Sur son site internet, Blaise Compaoré donne la philosophie de son action politique. “Compaoré, très attaché au principe de laïcité de l’Etat, s’appliquait à maintenir l’équilibre et préserver l’harmonie dans un pays peuplé à 62% de musulmans, 23% de catholiques, 4% de protestants et 7% d’animistes”,est-il écrit. En 2013, la carte de la tolérance raciale et ethnique plaçait le Burkina en tête. Un havre de paix en Afrique de l’Ouest. La clé de tout cela serait, selon Compaoré, “la participation inclusive des chefs traditionnels et religieux de toutes les ethnies et confessions aux programmes de politique sociale et aux débats sur la vie politique et les questions de société”.

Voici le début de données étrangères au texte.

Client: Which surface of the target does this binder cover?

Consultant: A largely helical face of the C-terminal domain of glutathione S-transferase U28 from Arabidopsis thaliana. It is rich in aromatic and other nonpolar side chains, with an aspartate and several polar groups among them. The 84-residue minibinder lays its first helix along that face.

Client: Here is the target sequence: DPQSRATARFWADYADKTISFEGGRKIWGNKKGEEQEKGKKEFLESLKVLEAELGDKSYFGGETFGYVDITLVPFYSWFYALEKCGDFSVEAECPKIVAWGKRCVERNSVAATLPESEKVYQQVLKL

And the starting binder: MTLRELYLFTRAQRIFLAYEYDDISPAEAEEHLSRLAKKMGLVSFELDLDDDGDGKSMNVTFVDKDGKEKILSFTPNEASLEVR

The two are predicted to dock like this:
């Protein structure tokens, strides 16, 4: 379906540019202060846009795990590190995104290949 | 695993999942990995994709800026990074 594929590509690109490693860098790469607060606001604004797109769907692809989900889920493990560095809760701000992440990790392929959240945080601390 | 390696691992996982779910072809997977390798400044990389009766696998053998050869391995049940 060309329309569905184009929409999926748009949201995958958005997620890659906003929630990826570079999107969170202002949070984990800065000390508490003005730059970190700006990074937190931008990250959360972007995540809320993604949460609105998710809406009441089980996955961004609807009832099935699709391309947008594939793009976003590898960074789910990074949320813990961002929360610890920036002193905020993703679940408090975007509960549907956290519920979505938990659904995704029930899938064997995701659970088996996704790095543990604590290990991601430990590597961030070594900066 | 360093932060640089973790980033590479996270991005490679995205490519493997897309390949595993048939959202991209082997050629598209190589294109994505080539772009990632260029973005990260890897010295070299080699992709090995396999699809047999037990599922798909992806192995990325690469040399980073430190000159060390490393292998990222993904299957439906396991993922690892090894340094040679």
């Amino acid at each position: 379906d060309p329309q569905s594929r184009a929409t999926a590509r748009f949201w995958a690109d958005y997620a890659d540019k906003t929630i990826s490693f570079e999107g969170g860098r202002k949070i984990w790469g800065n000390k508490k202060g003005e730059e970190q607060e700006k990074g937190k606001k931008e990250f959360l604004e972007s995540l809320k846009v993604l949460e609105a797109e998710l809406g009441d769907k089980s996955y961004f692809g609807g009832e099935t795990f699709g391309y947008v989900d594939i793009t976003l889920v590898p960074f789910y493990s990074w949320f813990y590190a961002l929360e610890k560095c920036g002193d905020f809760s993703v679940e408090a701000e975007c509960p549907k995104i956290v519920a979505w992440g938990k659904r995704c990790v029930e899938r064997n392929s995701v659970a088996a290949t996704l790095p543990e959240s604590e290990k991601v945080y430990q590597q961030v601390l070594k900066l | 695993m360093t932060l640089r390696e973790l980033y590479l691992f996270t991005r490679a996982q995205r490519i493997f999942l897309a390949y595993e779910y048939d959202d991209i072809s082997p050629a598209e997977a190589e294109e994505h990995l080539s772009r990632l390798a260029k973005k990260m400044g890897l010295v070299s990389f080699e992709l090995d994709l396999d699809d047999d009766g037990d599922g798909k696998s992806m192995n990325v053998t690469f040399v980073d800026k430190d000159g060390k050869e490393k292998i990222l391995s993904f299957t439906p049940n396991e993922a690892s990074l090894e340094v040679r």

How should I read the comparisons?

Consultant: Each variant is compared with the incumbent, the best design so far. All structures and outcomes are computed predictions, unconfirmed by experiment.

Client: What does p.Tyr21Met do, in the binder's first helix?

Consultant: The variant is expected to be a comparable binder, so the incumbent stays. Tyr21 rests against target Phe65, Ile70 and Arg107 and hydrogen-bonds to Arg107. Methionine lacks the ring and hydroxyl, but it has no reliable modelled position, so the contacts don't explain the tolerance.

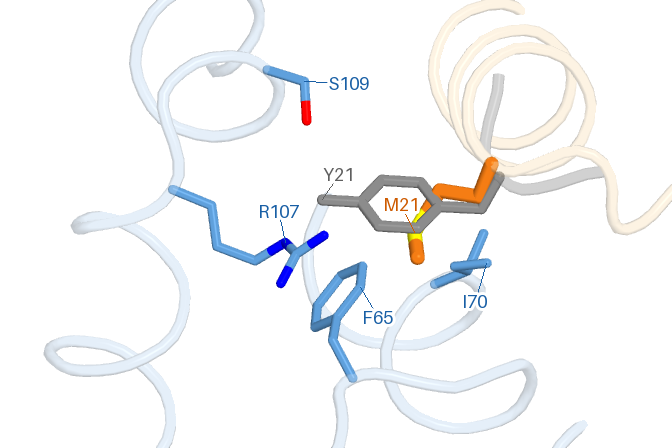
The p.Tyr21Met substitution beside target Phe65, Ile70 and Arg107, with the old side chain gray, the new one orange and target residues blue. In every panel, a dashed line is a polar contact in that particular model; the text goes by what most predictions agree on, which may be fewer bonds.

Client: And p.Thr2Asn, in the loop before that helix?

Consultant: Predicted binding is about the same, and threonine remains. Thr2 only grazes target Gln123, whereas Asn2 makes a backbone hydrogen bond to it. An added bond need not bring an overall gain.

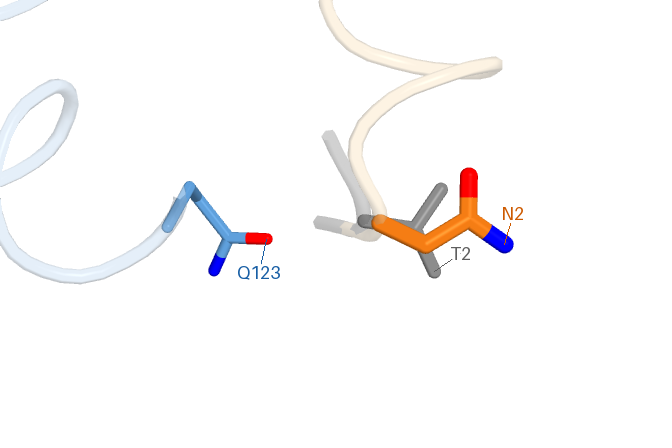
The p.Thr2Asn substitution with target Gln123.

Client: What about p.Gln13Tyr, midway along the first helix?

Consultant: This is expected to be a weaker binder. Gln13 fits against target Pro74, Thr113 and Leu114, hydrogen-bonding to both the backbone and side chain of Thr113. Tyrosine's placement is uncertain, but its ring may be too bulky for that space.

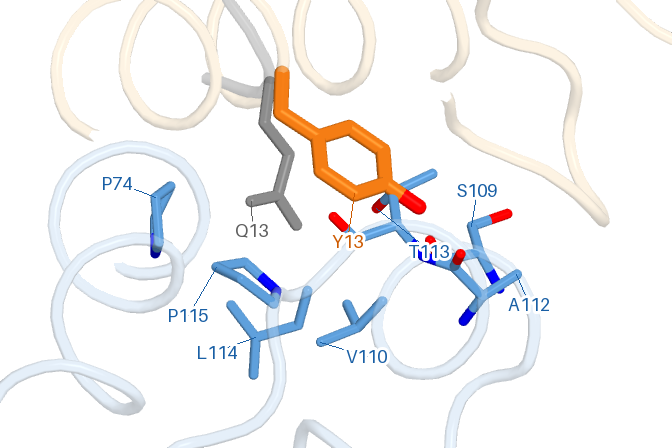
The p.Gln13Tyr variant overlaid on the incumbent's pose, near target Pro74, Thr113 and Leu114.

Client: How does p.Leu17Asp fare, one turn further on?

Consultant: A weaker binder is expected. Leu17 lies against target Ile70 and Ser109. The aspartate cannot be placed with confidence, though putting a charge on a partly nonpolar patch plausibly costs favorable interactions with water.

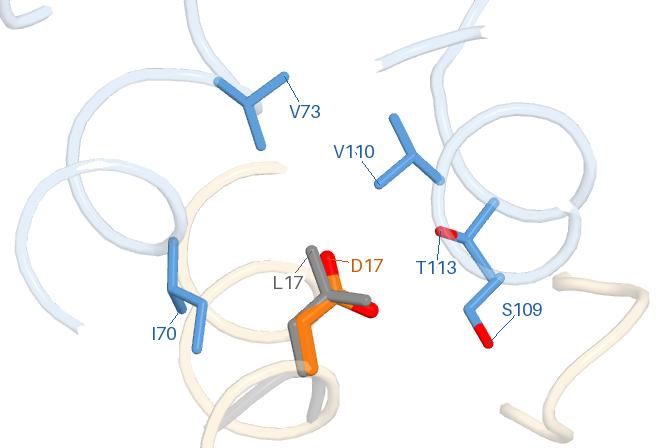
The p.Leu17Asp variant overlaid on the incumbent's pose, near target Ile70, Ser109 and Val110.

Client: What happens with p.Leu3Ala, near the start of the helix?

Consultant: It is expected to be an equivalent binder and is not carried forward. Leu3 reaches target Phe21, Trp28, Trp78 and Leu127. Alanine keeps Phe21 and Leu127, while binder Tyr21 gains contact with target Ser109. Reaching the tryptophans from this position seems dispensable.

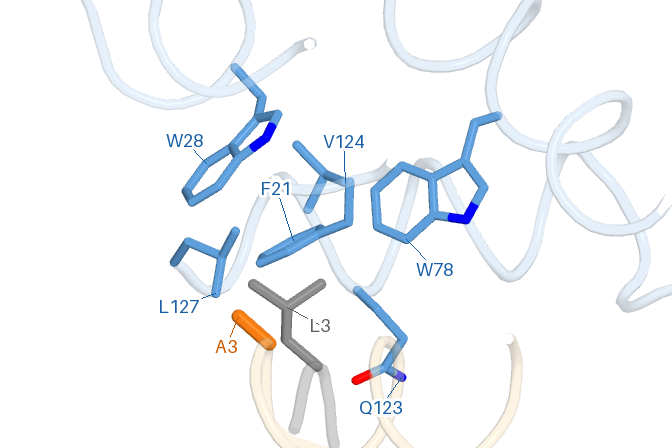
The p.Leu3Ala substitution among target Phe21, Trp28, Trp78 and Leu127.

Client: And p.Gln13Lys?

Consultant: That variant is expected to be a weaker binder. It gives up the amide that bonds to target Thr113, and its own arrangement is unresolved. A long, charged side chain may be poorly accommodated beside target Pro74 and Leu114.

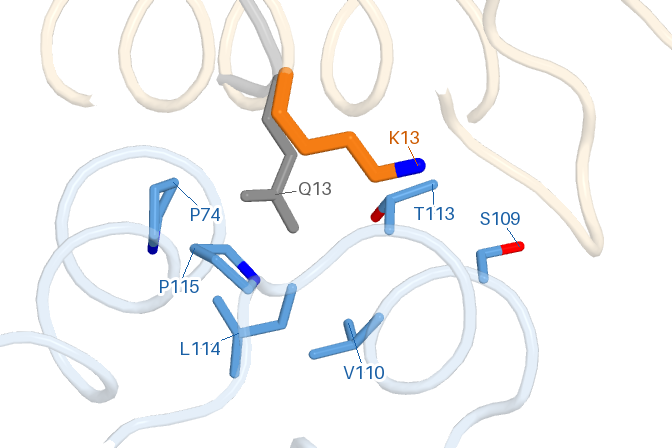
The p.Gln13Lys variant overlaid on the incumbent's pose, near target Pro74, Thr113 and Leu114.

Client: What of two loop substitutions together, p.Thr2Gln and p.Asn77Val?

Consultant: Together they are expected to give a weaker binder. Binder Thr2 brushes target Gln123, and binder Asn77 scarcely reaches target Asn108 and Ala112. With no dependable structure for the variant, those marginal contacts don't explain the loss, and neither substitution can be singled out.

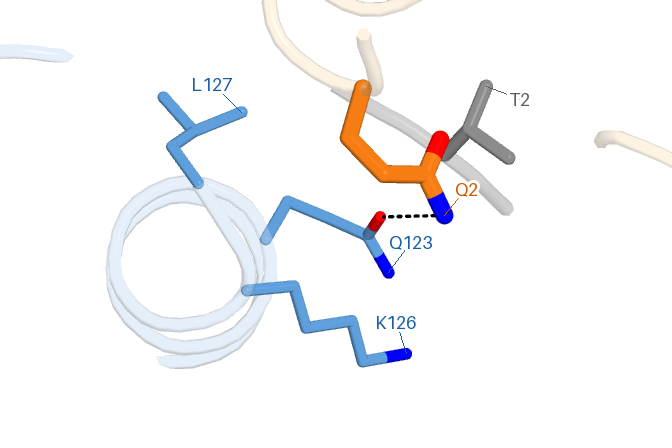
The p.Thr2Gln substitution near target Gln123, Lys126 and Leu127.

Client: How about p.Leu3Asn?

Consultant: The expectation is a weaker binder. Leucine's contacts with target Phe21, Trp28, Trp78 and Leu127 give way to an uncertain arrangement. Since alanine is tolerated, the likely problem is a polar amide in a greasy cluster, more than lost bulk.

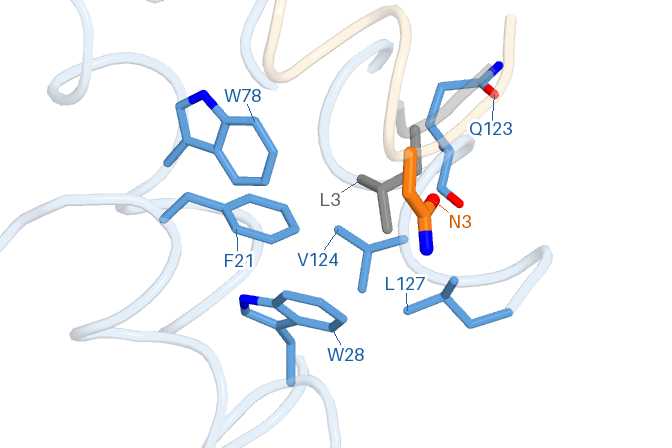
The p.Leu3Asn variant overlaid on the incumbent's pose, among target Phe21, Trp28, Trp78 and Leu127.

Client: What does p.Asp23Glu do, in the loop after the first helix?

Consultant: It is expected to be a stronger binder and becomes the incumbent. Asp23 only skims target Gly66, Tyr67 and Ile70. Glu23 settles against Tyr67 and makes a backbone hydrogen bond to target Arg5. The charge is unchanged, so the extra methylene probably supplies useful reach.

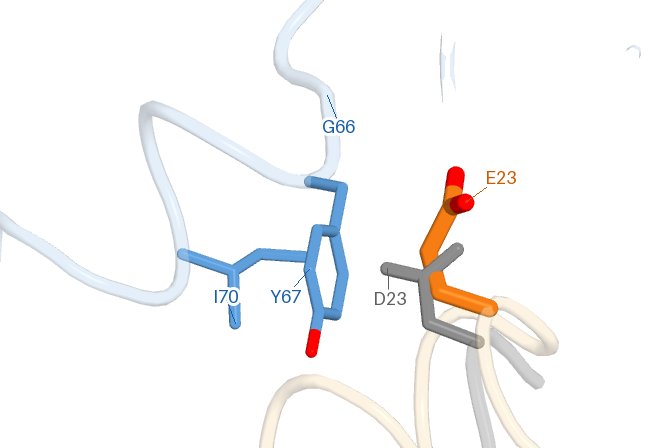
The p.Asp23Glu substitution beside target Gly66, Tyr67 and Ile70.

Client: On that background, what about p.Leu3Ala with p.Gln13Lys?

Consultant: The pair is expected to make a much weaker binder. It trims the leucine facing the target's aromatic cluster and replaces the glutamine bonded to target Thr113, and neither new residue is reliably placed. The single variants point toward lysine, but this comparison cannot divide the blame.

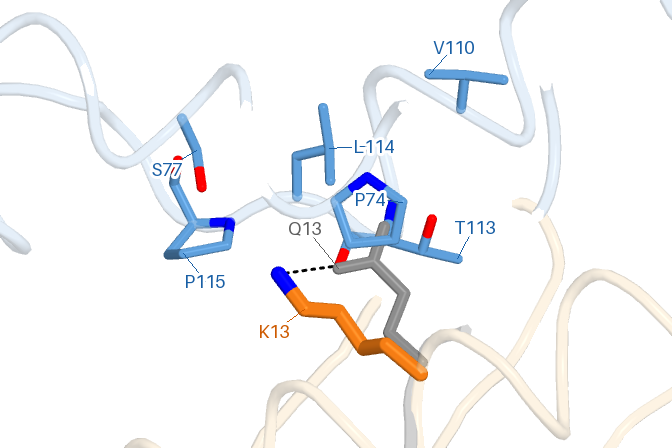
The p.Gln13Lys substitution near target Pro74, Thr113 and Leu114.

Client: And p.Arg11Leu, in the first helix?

Un équilibre qui aurait disparu et entraînerait le pays vers le chaos, selon les proches de Blaise Compaoré. Le débat sur le rôle joué par l’ancien président réapparaît à chaque acte terroriste d’envergure. Peut-être aussi qu’à force de complaisance, les jihadistes se sont sentis chez eux au Burkina comme au Mali ou au Niger. Avec tous les risques que cela comporte.
Ratissage dans l’est
Le nouveau pouvoir à Ouagadougou a clairement engagé le combat contre les groupes jihadistes. Ainsi, une opération de grande envergure a été menée dans l’est et le centre-est du pays en mars 2019. Un succès selon les autorités Burkinabè qui annonçaient avoir neutralisé de nombreux terroristes. Le général Moïse Miningou, chef d’état-major des armées, se permettait un certain optimisme, vu le nombre de militaires déployé sur le terrain. “Avec tout ce personnel, nos ennemis n’auront plus la liberté d’action. Nous savons que le risque zéro n’existe pas, mais nous sommes très confiants”, déclarait le général.
Sauf que, comme le précise Le Monde, “l’opération a aussi suscité une nouvelle dissémination” dans les Etats voisins. 247 individus sont recherchés “pour participation à une entreprise terroriste”.